Three-quarters of Los Angelenos surveyed in a new poll supported a right-to-shelter law, and most equated the problem to a natural disaster. Another survey of likely voters released last week found similar levels of support for a right-to-shelter approach across the entire state.
The state’s long-standing and disproportionate problem with people living on the streets — especially those with mental illnesses — dates back more than 50 years. That’s when the state started moving patients out of state-run psychiatric institutions and into nursing and board-and-care facilities.
“This is a decades-old failure of public policy,” said Sacramento Mayor Darrell Steinberg, co-chair on the governor’s homelessness task force and founder of the Steinberg Institute, a nonprofit that advocates for policies to help people with mental illnesses.
The hospital closures dovetailed with a landmark 1967 state law that all but ended the practice of institutionalizing people against their will.
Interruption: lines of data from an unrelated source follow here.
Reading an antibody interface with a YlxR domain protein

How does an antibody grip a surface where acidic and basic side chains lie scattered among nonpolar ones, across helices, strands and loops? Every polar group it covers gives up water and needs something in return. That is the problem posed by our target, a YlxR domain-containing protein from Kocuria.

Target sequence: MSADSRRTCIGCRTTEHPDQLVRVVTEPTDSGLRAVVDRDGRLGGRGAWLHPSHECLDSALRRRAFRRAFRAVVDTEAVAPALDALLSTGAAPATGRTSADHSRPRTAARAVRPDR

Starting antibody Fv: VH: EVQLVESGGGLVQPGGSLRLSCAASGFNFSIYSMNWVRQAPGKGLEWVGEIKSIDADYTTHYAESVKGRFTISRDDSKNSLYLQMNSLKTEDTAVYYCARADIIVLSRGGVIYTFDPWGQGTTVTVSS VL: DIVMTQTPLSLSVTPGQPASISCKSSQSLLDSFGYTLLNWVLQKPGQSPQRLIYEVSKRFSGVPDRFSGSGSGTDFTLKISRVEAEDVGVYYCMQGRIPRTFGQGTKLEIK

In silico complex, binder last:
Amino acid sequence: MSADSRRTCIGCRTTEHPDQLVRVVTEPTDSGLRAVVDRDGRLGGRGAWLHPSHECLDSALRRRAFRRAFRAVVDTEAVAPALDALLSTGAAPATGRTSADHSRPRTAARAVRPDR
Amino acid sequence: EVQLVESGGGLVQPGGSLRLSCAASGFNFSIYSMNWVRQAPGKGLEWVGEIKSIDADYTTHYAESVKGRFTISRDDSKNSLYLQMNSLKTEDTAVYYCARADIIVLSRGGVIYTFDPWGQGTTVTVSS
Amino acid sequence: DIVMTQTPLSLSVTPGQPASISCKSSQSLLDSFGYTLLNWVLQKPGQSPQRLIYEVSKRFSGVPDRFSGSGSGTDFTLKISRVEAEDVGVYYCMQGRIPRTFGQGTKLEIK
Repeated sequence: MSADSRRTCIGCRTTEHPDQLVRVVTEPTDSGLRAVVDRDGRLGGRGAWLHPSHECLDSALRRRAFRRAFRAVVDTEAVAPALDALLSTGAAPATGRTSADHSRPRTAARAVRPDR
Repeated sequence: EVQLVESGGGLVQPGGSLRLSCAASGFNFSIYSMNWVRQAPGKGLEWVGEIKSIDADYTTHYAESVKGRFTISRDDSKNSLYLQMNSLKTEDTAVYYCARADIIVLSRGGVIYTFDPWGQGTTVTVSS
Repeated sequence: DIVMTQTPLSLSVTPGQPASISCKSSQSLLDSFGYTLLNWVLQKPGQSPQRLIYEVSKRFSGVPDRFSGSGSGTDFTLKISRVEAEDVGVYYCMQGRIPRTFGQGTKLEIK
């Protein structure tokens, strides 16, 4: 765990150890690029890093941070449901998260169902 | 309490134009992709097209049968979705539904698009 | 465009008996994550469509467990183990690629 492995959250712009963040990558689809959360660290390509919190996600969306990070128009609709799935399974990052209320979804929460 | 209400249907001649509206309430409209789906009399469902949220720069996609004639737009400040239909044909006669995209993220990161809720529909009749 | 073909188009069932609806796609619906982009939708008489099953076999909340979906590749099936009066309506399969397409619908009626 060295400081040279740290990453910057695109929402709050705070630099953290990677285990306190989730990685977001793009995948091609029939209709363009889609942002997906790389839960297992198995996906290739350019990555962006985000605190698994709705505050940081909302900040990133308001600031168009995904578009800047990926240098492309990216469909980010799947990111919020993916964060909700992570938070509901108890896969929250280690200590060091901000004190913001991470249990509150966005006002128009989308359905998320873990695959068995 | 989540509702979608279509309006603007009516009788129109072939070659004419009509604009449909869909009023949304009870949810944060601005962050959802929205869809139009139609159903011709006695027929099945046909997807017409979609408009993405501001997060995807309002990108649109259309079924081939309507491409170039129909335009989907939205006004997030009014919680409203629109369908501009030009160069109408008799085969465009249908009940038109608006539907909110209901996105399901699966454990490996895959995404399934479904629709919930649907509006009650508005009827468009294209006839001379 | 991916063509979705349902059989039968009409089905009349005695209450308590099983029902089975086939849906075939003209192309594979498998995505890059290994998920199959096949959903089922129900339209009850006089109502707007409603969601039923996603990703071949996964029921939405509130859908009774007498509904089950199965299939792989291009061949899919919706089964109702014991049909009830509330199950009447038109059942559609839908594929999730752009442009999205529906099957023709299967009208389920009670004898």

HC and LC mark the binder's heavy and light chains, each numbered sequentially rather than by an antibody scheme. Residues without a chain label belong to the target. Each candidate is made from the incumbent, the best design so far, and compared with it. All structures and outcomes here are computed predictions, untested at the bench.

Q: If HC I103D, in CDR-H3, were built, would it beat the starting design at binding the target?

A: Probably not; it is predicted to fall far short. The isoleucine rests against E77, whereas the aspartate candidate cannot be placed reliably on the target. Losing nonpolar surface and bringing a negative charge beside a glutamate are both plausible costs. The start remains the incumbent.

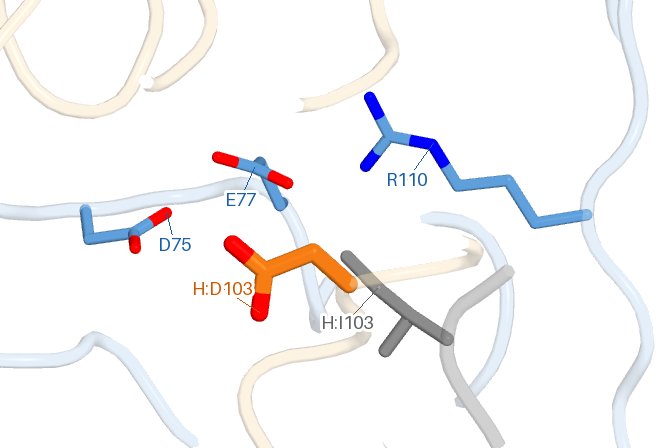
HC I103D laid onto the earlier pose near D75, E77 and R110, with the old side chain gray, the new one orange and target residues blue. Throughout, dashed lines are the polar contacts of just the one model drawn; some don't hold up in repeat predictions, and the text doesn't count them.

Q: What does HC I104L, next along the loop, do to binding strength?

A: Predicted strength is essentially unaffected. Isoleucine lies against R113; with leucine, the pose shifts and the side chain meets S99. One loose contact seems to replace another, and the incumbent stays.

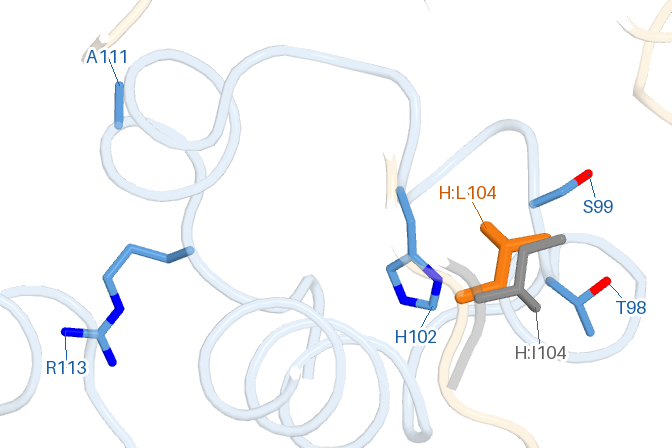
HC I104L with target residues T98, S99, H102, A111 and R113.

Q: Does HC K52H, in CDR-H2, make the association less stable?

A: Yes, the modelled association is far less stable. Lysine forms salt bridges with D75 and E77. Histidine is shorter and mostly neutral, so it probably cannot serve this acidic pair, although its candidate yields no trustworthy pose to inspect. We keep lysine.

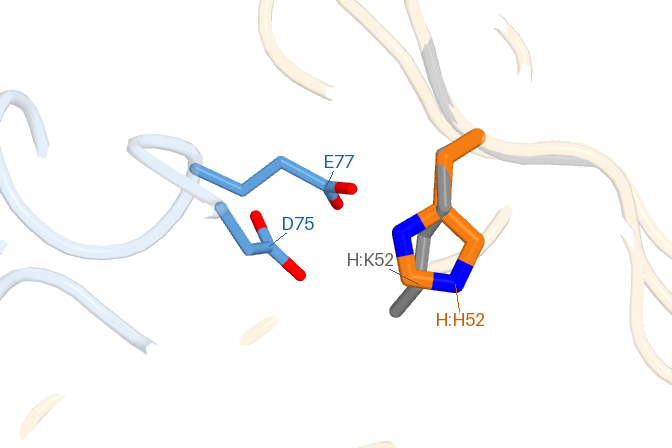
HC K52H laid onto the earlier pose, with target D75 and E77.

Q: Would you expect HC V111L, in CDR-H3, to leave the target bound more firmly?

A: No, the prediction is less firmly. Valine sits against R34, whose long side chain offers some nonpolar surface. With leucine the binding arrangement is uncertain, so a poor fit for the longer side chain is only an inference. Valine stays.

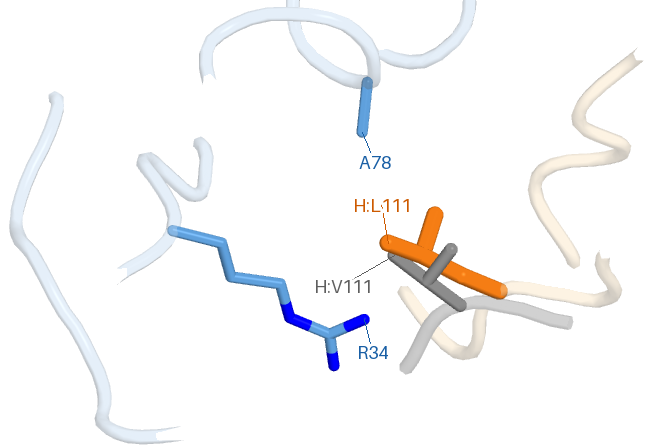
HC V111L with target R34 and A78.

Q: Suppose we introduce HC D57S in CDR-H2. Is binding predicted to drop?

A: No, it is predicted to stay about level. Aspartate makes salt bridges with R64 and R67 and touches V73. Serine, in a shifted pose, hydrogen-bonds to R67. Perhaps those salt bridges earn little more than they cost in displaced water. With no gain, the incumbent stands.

It set a policy of 72-hour holds only if a person is found to be a danger to themselves or others. This sets the bar very high in California to compel people to get treatment.
A growing chorus of policymakers, family members and mental health advocates want to revamp that law to give authorities more ability to require care.
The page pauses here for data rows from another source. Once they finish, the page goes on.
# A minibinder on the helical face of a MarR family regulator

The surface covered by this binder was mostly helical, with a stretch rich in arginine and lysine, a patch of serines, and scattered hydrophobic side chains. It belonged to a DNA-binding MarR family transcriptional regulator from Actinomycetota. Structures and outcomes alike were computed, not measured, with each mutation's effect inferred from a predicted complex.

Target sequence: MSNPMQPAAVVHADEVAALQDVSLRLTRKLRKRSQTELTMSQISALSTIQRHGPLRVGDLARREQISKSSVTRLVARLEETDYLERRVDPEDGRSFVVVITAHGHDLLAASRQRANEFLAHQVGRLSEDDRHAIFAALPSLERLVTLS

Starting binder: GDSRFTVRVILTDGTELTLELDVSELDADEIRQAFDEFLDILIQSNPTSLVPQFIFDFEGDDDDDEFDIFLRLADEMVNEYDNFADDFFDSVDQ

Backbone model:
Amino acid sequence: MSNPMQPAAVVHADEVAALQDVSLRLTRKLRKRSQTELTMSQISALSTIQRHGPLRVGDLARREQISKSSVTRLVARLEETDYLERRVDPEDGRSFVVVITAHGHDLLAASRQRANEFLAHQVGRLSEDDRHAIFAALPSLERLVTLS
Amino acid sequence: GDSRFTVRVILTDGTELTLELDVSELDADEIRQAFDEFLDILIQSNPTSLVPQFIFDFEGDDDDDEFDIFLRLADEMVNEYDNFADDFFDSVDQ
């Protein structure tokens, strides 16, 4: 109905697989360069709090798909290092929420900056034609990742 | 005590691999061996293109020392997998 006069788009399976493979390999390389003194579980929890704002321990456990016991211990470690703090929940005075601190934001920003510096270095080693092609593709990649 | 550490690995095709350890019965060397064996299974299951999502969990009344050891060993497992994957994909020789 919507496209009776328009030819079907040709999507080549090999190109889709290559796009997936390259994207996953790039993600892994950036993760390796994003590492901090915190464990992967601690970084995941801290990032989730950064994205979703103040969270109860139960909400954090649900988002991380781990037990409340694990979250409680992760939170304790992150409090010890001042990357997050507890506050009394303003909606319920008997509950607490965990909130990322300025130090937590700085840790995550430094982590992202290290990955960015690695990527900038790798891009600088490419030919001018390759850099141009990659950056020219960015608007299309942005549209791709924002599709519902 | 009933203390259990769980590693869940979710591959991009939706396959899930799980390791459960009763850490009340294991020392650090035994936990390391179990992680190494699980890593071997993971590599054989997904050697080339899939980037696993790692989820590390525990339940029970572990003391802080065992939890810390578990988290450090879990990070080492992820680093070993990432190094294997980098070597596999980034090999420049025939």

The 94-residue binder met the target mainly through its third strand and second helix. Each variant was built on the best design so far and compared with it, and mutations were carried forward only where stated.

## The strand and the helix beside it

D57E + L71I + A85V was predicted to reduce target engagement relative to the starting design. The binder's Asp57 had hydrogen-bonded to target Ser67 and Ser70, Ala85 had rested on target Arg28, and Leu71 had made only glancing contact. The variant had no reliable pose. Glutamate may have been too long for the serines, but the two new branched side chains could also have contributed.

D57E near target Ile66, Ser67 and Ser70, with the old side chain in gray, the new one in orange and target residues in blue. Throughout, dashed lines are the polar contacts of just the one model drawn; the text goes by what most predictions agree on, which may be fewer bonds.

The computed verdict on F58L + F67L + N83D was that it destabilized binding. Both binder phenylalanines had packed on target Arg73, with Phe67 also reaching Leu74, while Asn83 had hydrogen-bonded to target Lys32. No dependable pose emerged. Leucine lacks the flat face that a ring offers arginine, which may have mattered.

“There has to be some sort of stability,” said Jessica Cruz, executive director of the state’s branch of the National Alliance on Mental Illness. “If somebody is having a heart attack on the street, we run to them and provide assistance right away. If someone is having a psychiatric break, we run from them and call the police.”
But policy efforts to compel shelter or care in California have gotten pushback from groups like the American Civil Liberties Union, disability rights and homeless advocacy groups.
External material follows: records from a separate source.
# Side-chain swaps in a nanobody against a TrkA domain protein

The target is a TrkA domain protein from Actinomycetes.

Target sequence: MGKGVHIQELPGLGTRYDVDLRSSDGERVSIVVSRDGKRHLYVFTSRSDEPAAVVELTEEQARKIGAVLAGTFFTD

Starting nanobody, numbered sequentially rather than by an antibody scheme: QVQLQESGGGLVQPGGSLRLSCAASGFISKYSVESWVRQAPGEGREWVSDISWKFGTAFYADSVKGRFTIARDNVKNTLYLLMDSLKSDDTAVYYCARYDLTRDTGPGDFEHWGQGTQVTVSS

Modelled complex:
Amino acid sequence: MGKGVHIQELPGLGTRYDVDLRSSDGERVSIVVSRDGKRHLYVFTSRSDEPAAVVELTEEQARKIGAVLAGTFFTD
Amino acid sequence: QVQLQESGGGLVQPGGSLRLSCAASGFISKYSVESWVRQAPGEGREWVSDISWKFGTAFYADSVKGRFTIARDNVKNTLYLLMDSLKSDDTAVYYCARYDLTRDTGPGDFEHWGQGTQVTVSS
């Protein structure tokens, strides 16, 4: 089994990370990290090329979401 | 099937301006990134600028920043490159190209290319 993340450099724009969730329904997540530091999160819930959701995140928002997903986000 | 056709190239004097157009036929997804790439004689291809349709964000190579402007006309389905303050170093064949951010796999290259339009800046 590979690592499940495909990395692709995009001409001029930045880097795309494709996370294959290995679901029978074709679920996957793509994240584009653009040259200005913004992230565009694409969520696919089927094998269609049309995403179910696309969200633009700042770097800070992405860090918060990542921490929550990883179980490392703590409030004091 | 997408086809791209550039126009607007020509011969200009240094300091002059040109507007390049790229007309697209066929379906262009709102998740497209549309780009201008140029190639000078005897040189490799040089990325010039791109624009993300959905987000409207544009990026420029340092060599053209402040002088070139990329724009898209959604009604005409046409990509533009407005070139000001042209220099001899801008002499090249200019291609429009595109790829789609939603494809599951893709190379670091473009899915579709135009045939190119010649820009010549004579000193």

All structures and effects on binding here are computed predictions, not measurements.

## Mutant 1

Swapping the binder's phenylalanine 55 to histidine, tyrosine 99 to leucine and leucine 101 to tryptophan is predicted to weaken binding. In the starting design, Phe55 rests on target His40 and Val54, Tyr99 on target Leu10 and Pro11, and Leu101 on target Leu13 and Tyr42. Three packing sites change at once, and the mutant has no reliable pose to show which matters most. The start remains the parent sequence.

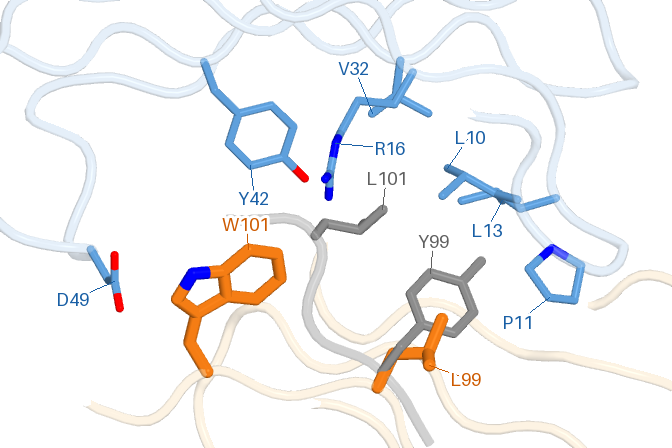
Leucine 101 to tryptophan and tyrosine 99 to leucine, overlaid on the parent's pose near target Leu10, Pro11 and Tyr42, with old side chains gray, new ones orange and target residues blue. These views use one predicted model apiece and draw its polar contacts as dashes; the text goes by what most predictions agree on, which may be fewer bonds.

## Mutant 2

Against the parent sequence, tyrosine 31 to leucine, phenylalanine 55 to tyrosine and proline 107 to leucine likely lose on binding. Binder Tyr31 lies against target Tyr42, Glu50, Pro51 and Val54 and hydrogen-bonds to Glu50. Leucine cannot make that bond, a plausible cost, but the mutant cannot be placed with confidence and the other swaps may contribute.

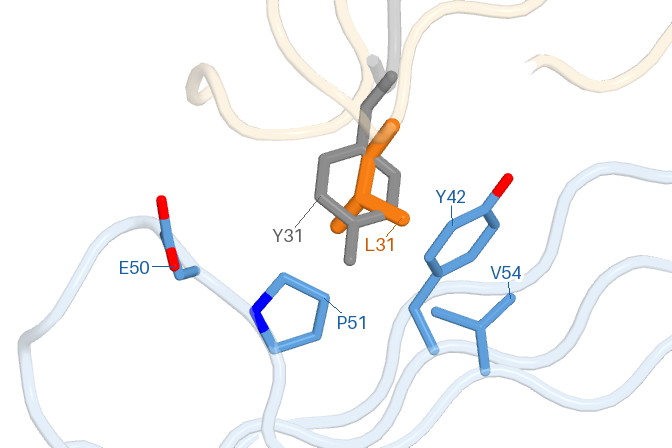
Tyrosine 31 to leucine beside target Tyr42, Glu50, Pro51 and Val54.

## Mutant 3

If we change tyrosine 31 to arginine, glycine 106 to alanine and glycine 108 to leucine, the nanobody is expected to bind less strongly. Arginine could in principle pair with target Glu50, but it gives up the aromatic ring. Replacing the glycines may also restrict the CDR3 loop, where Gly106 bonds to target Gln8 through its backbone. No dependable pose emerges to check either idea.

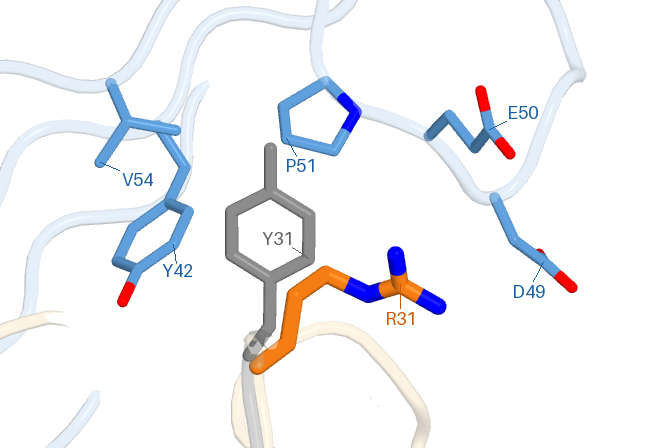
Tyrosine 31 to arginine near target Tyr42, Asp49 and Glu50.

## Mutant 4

The proposed November 2020 ballot measure allowing courts to mandate treatment for homes offenders was condemned by Disability Rights California, which said it would dump the problem on the criminal justice system and “failed models of institutionalization rather than robust community services and housing.”
Former Democratic Assemblyman Mike Gatto, who drafted the measure, said it was a sensible and compassionate approach.
“They need to be channeled into the appropriate resources, and there must a component that’s involuntary,” he said. “The calls to do things that are substantially more draconian will increase the longer government takes to solve this problem.”
Wiener, the San Francisco Democrat, has also taken flak from advocacy groups over his guardianship law, which pilots the idea in his home county, as well as Los Angeles and San Diego. Wiener rejected complaints that his measure would violate the rights of people living on the streets.
“It’s not progressive to let someone unravel and die on the street,” Wiener said.